I say eventually, because I have some other projects I need to read and review. I just started the The Best of Heroic Fantasy Quarterly 3 (the first story is simply awesome), and after that, I will go over the second edition of Dice or Die, which I was kindly sent. I’ve been reading slowly this year, compared to previous years, savoring things and trying to be more critical of my own response to what I review.

So it will probably be May before I get around to reading and doing a review on Skelos 4, since my plate is full with other projects as well. Maybe I’ll talk about the other, earlier issues, then; I think all three of them had been published and sent before I started this blog almost three years ago.
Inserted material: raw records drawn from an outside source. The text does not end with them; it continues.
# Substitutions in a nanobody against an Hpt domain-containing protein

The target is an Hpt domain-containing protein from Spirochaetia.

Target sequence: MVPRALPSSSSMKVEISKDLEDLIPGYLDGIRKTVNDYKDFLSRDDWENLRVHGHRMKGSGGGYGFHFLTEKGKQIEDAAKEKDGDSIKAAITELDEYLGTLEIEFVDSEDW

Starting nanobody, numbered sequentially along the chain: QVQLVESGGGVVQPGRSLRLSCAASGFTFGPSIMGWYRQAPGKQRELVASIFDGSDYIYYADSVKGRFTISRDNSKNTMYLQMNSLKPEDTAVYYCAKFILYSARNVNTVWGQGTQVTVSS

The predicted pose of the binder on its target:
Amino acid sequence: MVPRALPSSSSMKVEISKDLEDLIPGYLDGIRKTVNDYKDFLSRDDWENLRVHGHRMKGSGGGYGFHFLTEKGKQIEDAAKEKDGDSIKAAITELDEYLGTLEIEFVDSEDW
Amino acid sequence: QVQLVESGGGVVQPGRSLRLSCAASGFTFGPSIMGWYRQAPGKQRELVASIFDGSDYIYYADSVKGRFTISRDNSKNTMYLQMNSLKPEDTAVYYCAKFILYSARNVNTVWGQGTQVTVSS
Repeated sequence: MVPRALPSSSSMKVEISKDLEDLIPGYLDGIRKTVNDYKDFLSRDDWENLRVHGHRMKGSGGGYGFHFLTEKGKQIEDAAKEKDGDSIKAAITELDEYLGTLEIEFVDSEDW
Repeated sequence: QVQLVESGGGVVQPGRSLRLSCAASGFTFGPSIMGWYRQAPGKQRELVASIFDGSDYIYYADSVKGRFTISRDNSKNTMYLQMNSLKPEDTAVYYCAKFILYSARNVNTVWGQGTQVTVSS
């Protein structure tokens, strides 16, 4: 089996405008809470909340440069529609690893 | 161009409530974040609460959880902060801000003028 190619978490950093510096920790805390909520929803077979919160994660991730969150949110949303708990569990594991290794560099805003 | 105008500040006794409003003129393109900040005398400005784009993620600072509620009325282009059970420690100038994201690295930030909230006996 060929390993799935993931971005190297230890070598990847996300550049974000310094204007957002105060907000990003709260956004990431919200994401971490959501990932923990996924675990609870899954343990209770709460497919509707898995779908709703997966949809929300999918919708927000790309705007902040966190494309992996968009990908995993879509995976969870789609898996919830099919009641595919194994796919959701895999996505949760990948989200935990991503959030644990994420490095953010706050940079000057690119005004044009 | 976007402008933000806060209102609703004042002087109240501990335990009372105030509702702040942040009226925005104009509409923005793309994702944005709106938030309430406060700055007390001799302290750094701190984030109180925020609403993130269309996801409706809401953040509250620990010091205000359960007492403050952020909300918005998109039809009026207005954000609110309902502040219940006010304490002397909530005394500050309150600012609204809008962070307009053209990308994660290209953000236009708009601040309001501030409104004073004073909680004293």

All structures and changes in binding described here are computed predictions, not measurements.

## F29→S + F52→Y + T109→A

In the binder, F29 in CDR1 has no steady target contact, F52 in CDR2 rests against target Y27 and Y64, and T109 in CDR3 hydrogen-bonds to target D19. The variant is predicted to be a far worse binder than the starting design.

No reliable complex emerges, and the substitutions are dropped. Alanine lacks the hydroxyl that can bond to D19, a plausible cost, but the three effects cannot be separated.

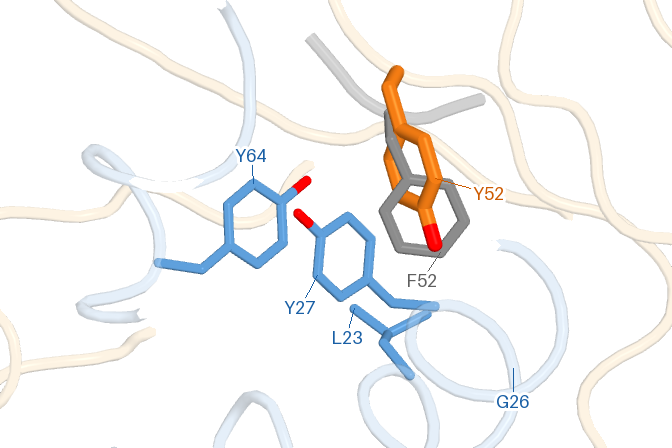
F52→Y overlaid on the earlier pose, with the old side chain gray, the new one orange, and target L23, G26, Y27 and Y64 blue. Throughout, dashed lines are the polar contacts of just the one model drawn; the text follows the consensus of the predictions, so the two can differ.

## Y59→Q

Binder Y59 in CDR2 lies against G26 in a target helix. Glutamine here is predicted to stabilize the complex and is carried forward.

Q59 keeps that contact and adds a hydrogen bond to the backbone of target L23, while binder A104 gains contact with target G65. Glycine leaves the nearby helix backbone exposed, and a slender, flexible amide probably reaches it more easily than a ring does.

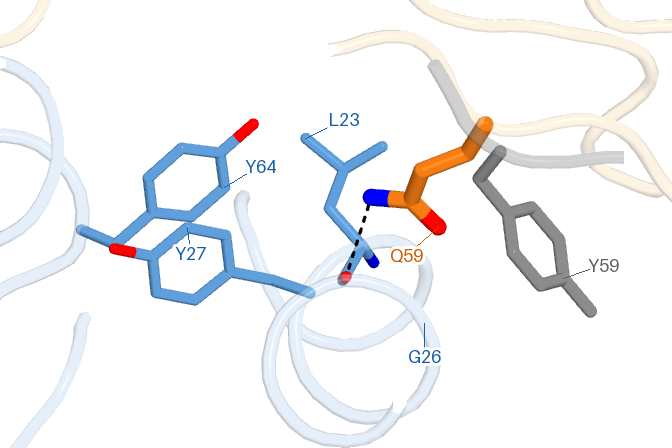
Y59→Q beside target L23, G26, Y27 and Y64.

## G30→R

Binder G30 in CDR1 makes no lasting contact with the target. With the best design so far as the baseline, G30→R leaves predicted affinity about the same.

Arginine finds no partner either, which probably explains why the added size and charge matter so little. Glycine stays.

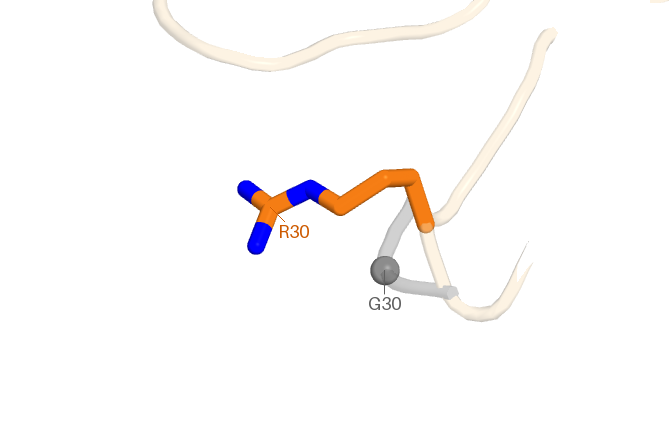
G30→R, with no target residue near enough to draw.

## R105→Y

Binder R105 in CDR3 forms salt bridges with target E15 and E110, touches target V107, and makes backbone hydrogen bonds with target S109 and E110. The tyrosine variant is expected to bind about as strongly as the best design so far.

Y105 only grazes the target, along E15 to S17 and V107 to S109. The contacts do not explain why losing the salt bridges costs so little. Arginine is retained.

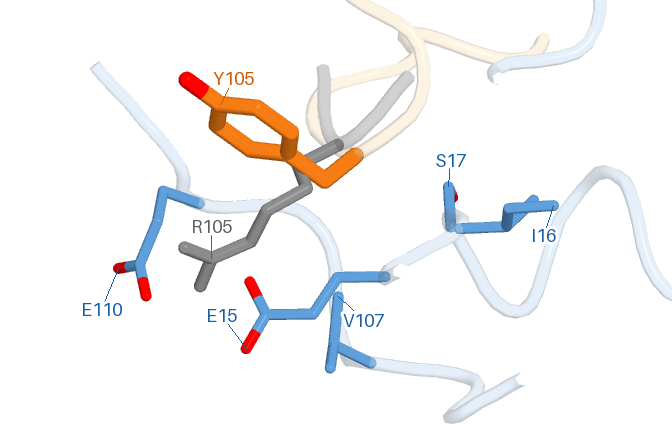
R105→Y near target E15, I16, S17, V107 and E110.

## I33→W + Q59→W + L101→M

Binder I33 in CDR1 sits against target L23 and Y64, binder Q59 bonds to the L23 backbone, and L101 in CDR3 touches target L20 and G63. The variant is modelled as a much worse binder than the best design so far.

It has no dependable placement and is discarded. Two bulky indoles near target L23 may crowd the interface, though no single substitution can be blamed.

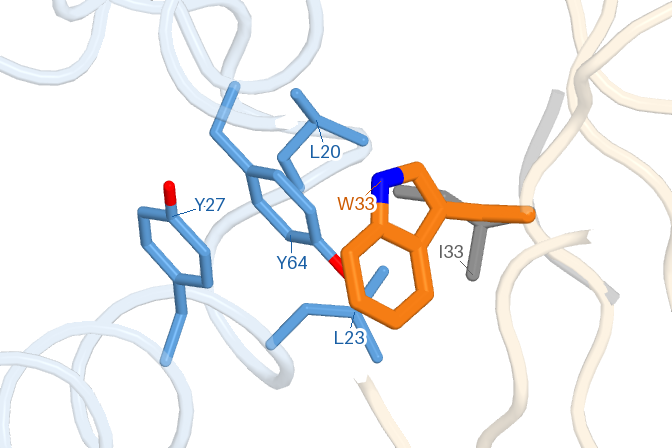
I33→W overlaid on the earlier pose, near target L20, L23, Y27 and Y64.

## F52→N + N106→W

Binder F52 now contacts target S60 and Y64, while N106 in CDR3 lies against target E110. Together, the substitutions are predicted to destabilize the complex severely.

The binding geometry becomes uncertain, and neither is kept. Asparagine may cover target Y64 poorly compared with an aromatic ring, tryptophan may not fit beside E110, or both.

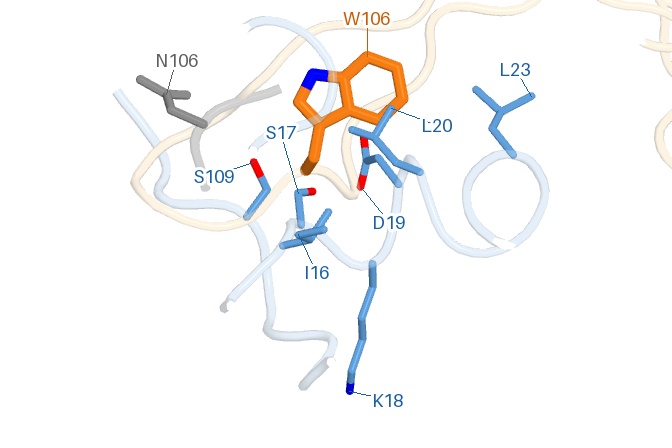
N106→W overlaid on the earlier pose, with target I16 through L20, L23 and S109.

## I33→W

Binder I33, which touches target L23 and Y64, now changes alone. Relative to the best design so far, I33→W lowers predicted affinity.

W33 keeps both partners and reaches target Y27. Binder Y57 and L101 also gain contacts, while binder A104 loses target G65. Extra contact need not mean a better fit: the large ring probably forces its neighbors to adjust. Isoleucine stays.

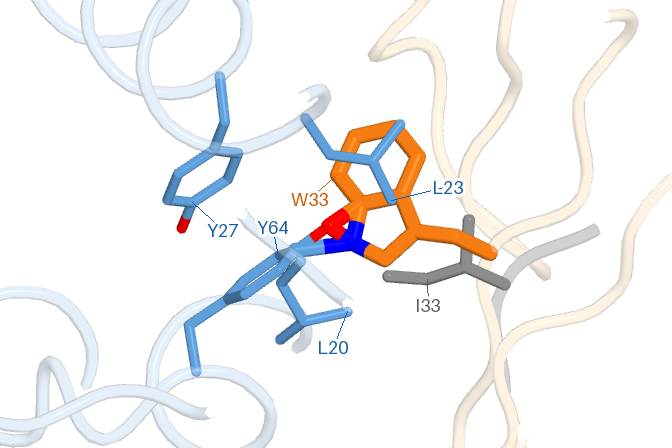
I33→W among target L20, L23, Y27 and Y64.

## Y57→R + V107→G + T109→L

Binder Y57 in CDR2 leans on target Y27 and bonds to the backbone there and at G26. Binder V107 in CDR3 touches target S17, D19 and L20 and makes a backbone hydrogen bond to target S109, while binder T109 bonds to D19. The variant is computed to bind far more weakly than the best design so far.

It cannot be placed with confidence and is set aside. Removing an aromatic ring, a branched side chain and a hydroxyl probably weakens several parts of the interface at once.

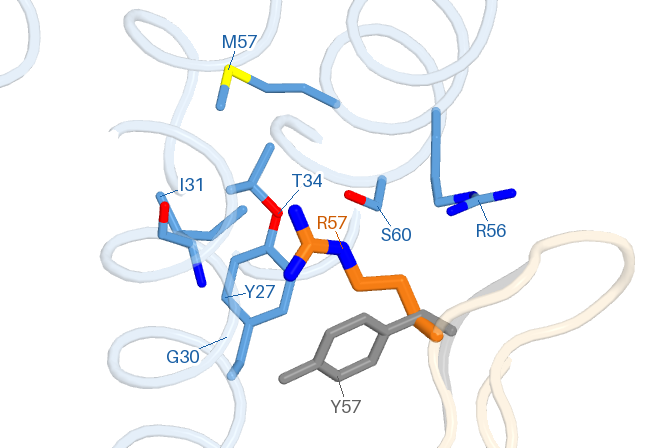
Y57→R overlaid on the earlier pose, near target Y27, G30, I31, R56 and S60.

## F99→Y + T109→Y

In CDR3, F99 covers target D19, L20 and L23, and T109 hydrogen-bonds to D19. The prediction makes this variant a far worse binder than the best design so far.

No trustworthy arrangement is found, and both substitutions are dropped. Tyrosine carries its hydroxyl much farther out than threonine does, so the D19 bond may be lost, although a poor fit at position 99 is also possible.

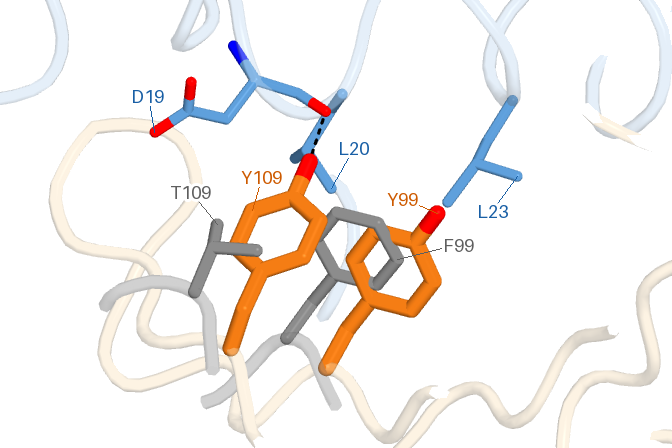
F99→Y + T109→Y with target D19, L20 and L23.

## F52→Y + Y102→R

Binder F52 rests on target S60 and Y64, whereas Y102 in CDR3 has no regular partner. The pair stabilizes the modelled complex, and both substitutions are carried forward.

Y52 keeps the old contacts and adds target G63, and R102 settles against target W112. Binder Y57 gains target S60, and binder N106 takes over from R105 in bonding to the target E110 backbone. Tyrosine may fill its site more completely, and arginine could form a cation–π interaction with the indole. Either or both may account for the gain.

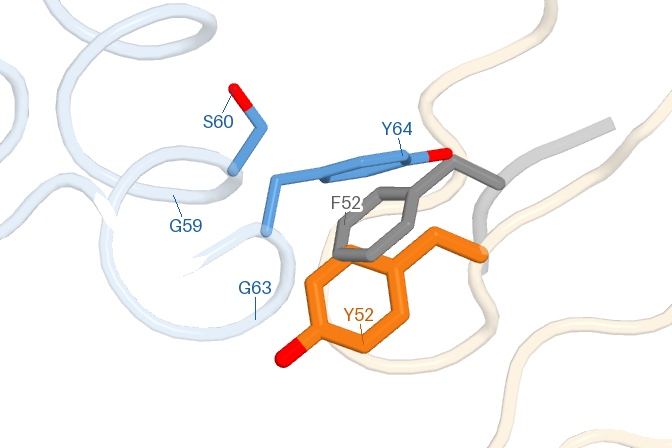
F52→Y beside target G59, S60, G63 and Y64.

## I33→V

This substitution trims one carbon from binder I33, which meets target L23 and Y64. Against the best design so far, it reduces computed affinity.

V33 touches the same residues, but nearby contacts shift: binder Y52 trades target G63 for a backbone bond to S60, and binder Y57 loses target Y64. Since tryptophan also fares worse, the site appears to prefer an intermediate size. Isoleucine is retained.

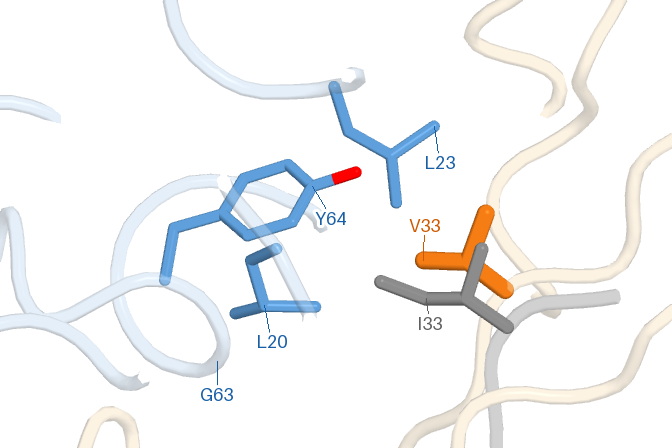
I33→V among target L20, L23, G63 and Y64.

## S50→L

I just wish to say Thank You to Skelos Press for seeing this project through, and I know you’ll eventually complete it for all of your backers.
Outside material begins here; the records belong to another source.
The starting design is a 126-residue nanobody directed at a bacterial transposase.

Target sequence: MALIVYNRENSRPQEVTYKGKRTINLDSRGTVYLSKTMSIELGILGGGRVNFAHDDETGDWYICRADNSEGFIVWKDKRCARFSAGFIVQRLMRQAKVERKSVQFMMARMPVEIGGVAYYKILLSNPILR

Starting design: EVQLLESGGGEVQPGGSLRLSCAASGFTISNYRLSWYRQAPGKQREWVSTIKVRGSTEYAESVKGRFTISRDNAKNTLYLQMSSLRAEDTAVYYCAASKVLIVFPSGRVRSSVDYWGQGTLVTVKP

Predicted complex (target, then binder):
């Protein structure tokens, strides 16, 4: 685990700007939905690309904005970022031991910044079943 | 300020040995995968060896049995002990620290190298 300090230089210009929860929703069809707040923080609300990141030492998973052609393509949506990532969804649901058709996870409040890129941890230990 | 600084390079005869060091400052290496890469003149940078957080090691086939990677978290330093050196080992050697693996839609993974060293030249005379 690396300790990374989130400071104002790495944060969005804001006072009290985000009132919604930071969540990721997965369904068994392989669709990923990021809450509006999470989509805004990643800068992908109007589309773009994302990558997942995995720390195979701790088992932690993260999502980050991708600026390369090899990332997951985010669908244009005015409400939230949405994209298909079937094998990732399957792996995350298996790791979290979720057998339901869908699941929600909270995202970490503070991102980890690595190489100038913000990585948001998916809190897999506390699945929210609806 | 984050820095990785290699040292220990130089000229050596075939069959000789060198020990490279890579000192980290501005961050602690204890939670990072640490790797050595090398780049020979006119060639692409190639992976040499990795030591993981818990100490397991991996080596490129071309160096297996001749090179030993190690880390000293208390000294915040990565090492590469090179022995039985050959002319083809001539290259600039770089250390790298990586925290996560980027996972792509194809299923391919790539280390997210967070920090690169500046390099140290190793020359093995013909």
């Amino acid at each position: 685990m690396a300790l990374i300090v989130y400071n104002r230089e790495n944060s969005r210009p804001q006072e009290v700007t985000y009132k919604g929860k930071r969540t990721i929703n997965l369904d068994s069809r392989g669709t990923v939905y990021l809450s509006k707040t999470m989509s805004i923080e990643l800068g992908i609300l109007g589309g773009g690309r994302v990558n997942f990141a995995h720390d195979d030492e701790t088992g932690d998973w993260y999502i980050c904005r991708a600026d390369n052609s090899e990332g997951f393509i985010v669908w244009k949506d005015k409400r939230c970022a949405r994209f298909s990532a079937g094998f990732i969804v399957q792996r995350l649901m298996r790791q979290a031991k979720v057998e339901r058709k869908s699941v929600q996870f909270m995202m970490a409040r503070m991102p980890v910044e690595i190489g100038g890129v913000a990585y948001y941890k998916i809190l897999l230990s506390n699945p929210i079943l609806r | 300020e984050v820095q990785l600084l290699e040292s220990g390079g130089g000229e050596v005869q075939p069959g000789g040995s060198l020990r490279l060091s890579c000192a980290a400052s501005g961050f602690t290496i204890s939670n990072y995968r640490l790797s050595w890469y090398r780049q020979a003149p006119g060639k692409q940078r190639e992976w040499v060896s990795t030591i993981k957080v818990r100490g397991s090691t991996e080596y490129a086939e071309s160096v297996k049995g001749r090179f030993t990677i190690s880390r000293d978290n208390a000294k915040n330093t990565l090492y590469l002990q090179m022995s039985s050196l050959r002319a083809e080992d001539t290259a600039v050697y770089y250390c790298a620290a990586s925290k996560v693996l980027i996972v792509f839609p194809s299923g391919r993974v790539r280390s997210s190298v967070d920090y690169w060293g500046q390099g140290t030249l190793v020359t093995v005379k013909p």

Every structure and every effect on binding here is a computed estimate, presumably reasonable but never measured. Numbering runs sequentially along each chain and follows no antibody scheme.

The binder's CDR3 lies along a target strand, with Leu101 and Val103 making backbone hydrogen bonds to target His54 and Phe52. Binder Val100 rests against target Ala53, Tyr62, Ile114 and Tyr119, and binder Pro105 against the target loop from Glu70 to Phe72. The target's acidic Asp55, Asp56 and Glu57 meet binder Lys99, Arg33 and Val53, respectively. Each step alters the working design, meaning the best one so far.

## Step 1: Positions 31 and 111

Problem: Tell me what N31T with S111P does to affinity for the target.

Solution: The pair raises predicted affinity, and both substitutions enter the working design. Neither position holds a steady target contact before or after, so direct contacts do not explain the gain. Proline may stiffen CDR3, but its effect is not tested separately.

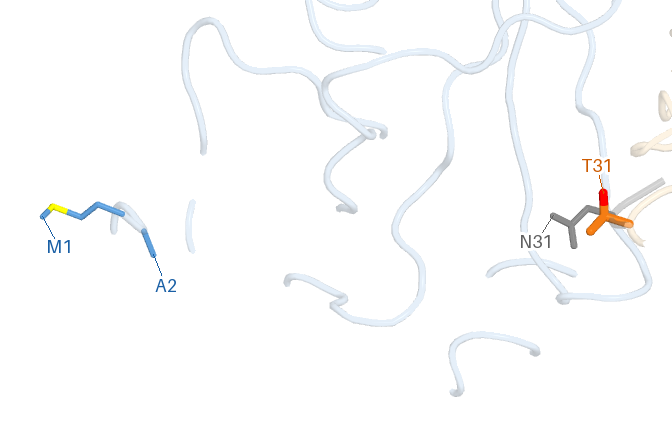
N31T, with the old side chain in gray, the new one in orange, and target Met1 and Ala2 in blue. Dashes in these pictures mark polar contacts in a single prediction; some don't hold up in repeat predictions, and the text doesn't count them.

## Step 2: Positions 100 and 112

Review: Tales From the Magician’s Skull Issue 5

Got this a couple of months ago, finally getting around to reading the stories. As usual, I’ll try to avoid major spoilers; when I mention something that may be spoilerific, I’ll put it in parentheses so you can breeze by it if you want.

There is a nice cover by Sanjulian, and it actually matches one of the stories in the issue. A small thing, but I like when that happens! Then a page of editorializing by Howard Andrew Jones, touching on Covid’s impact and how it changed plans for conventions in 2020, and a quick rundown of this issue’s authors and stories.

A brief – and, for me, obligatory – note on typos. I found six or seven this issue. I think that this is taken seriously, and after looking a story over for the third or fifth time the eyes of an editor can glaze over, but I am looking forward to the issue when no typos wave at me from the page. I have asked this question before (to much silence), but maybe in this age of barely-literate social media posts, nobody except me cares about getting things right? Have standards been so reduced?

So first up is Pool of Memory by James Enge, another Morlock story. He’s one of the characters with a regular home here in TFTMS, which I am of course a fan of – both generally, and in this specific case. I have come to appreciate Enge’s creative situations and locales. I am still a bit left out from the emotional heft of the stories because I have not read the book(s?) featuring Morlock. There are references and characters that do not impact me as they are intended to. I guess at this point, that’s my fault; but then again, the stories appearing in this mag could maybe be given some more internally relevant continuity? That was certainly the case when he lost his hands…Anyway, this story is a bit of a commonplace set-up – “I don’t know who or where I am” – that has the potential to go south pretty fast, but instead I was drawn into it as Morlock tries to remember who he is and figure things out. It was cool seeing his innate curiosity manifest through the fog and how his investigative methods took over. Great visuals, and a well-described bizarre climax raise this story high. There is a bit of help with an object that makes things clear, but it was Morlock’s unorthodox investigation that discovered it and his reasoning ability that allowed him to apply it, so it’s cool. The sad note that the story ends on somewhat paralleled my own as I don’t know who Goldie is exactly to Morlock or what the Wardlands are, but things are explained adequately enough to understand the impact upon Morlock.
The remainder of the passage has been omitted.